YOUR INSTRUCTIONS: Count the lines in the following data that include "McjB". Please write only the number.

══ SOURCE MATERIAL

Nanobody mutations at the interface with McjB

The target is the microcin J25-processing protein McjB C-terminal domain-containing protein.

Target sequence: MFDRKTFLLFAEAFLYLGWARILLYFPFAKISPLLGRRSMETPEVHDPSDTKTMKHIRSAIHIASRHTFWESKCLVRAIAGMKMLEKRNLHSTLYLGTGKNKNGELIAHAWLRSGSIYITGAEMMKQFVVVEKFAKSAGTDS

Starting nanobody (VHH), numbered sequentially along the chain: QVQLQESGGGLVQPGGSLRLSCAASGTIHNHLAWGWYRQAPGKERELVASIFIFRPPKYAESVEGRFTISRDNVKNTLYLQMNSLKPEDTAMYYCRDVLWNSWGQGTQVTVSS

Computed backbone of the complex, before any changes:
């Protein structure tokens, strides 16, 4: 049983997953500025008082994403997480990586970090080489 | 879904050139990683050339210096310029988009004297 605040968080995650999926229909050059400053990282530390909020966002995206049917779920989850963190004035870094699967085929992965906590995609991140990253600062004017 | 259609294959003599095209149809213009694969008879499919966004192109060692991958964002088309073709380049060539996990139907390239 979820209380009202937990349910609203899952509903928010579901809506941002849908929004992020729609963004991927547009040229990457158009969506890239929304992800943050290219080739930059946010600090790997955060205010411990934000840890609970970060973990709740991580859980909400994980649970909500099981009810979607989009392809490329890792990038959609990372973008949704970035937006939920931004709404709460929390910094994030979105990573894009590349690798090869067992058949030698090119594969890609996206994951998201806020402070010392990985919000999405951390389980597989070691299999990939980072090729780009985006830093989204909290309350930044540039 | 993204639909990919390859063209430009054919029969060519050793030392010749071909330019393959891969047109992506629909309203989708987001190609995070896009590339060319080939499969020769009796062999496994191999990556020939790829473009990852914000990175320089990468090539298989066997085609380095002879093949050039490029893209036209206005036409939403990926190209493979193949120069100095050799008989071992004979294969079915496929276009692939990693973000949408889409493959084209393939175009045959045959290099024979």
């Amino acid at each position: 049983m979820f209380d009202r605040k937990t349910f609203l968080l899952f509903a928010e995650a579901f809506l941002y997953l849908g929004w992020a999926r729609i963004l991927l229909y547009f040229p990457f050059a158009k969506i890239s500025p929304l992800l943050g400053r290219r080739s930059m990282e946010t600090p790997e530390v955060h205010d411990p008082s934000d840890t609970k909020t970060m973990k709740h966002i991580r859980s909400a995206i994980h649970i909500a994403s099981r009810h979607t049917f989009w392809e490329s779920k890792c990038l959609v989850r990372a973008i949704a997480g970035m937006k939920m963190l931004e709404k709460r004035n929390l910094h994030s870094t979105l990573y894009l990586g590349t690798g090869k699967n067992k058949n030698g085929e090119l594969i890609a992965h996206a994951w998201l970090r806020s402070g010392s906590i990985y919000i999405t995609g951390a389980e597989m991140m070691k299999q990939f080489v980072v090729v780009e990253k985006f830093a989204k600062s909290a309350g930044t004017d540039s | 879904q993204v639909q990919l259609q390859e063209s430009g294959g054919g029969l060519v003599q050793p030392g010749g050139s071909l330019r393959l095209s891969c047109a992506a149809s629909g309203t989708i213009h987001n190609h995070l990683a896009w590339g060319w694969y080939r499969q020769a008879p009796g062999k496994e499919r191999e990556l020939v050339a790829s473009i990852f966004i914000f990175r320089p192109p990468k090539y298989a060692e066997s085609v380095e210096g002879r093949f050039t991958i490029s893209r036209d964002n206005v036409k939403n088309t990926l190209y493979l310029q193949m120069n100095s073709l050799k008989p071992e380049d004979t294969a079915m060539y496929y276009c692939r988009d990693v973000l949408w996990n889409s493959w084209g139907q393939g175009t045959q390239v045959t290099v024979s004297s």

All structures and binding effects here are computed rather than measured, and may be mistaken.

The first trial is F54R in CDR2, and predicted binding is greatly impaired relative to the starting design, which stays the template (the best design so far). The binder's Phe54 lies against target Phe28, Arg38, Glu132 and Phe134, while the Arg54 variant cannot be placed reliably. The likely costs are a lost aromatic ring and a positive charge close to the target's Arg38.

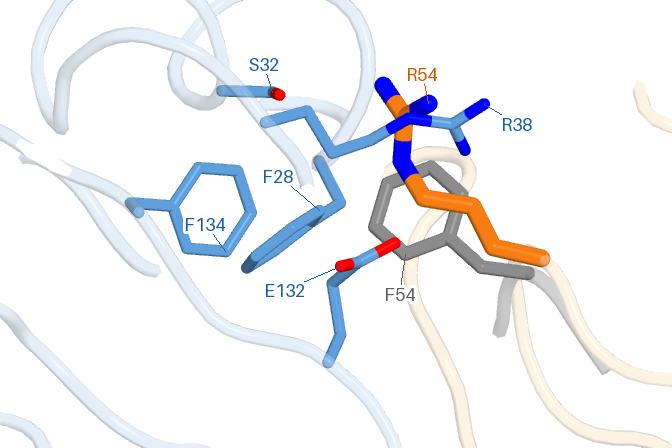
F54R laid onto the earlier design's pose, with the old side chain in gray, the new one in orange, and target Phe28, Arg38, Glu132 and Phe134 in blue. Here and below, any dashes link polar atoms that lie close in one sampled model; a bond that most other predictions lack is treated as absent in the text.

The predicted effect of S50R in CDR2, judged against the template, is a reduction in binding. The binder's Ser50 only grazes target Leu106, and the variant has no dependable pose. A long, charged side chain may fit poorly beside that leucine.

════

EXERCISE OUTPUT: 2